Jake paused in rummaging through the trunk. “I’ve never iced one of these bastards before, but the fact that we gotta catch it in the act means we have to be really damn close.”
“Ah.” Tobias shifted, hefting the bag of ammo Jake had handed him. “D-does that m-m-mean we’re letting it a-a-attack?”
Jake straightened up and swore, quietly, viciously to himself. He hit the bumper of the Eldorado, and then turned to look Tobias in the eye. “I don’t see another way around it. It wants kids, it’s marked out its next vic—these things move like the fucking wind, we don’t got a chance in hell of catching it in the open. If we don’t stop it now, it’ll zap someone else maybe tomorrow, maybe twenty years from now. Look, we’re the fucking Hawthornes, right? So nothing’s going to happen to the kid. We’ll keep close and jump it soon as it’s inside and make sure it never leaves.”
Tobias nodded, slow and unhappy. “I don’t remember ever reading another way to do it.”
“And it’s not like we can wait around forever. It only takes one cocky son of a bitch to tip him off, and then it’s the same old shit in a couple decades, except we’ll be slower and creakier. We’ve got to give this our best shot now.”
Sixteen minutes later, they pulled up across the street from the Sanchez house. They had a decent view of three sides of the house, but if the striga sneaked in from the back, they wouldn’t know it was there until the scream—if there was a scream.
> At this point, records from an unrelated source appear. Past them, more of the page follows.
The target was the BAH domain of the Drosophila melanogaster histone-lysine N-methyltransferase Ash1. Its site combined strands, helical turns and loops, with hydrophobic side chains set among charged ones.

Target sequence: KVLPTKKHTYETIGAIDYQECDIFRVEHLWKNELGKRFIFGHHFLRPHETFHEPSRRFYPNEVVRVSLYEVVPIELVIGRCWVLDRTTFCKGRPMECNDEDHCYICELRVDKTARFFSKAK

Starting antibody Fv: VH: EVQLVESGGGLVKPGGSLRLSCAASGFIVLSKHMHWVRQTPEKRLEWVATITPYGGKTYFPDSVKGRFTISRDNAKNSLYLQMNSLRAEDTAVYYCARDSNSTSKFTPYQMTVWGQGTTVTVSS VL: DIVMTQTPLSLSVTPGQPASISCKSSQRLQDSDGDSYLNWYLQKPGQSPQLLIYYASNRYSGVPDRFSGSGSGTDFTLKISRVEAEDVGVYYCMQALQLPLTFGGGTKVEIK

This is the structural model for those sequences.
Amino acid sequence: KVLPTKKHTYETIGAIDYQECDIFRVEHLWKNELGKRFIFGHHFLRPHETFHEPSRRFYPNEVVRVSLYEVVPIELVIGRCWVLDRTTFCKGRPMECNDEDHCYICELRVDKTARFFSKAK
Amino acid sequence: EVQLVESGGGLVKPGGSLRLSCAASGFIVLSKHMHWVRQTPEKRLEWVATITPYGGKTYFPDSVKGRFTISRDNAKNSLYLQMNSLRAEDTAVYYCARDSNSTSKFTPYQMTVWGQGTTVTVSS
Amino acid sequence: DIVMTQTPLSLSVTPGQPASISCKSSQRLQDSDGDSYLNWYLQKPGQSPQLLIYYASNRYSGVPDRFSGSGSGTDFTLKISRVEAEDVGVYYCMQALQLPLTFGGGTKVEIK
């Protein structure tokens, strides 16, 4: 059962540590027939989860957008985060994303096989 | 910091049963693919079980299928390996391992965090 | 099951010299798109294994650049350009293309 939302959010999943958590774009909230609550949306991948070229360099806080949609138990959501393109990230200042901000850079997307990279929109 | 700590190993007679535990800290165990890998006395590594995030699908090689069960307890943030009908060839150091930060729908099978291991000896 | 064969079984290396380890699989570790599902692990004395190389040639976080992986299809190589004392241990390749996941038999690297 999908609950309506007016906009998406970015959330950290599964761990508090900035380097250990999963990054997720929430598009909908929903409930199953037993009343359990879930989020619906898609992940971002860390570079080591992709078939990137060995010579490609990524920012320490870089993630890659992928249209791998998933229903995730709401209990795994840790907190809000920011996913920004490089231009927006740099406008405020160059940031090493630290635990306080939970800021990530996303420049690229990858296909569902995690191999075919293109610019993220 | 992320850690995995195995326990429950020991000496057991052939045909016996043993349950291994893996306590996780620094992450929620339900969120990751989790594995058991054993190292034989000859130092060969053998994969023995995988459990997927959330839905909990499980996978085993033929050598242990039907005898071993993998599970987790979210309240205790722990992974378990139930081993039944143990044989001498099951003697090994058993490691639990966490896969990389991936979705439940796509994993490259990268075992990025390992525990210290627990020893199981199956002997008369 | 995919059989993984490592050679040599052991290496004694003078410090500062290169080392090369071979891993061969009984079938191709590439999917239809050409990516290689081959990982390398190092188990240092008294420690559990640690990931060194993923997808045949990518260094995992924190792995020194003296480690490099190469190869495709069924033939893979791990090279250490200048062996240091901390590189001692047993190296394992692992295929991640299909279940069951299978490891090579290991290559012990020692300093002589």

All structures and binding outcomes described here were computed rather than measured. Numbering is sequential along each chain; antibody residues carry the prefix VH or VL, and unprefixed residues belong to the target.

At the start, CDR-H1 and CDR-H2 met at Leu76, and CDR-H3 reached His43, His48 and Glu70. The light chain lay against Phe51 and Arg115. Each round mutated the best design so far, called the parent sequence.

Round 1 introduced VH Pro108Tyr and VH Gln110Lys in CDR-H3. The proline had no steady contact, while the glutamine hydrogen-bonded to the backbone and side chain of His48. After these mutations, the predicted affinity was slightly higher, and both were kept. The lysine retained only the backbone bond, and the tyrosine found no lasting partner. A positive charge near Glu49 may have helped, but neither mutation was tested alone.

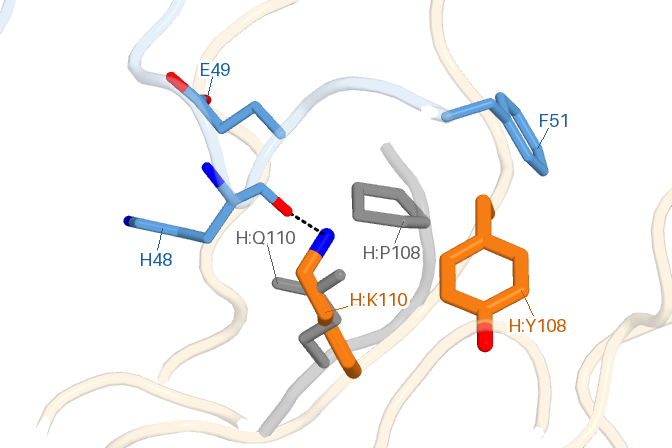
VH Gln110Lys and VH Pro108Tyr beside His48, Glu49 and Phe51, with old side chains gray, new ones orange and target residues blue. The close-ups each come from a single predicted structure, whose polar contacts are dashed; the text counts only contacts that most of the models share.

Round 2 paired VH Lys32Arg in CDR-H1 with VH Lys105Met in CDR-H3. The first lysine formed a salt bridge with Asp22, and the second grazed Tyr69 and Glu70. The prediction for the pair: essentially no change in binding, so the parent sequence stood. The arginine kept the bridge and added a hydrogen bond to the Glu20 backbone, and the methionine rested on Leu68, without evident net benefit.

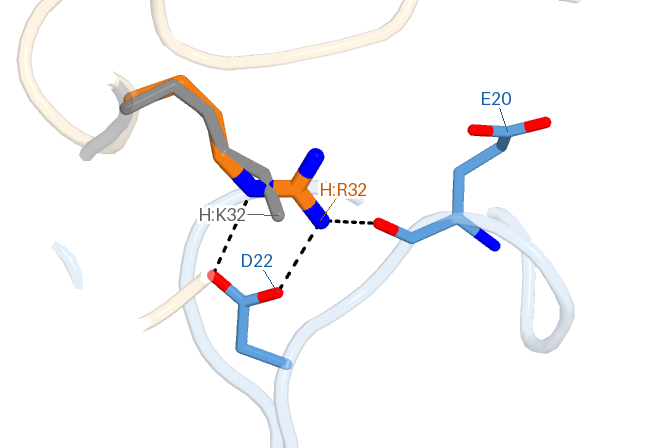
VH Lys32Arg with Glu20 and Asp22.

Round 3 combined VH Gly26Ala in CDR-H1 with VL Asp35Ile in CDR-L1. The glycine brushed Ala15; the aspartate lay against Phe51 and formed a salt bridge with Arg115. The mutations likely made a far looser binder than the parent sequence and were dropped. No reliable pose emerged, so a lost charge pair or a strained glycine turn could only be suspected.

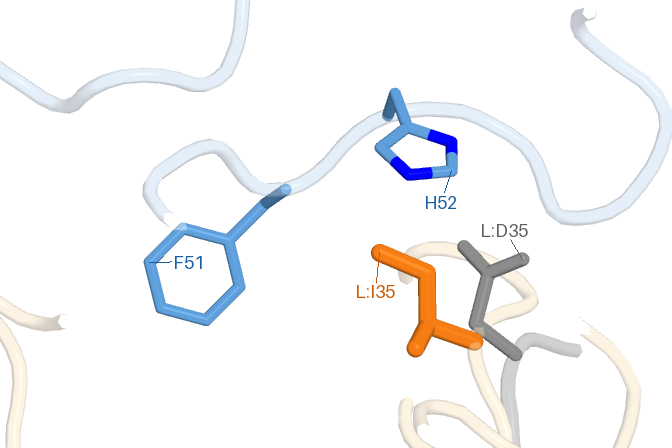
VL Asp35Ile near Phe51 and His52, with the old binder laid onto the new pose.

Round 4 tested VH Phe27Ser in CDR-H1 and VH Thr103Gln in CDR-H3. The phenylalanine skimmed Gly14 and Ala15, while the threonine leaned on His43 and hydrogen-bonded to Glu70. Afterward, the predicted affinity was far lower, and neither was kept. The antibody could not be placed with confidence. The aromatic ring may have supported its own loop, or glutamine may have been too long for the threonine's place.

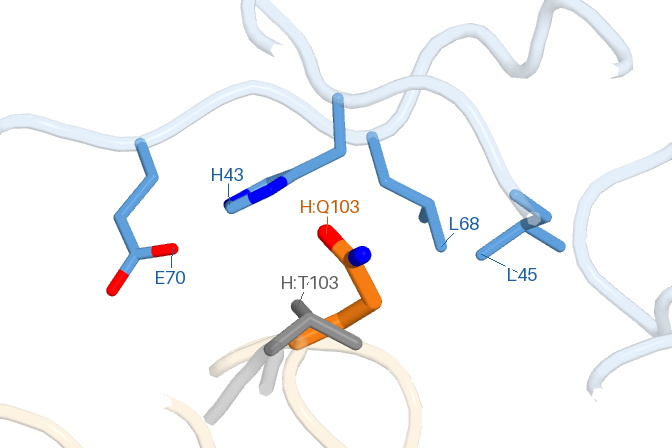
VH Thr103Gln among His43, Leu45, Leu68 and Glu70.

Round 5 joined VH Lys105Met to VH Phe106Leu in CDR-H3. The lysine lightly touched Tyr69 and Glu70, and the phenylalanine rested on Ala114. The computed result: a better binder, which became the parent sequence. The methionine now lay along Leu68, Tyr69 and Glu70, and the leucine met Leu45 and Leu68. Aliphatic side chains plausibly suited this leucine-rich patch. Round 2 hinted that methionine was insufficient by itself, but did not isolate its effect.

Tobias hated that they were putting a real child at risk, but he had to have faith that Jake knew what he was doing, that this was a risk worth taking if it would save other children.
This wasn’t the kind of threat that they usually faced. The ASC bounty on a striga was huge, and that thought had left his hands shaking as he carefully replaced the books that he’d cross-referenced. This had to be done quietly if they didn’t want the ASC landing like a ton of bricks.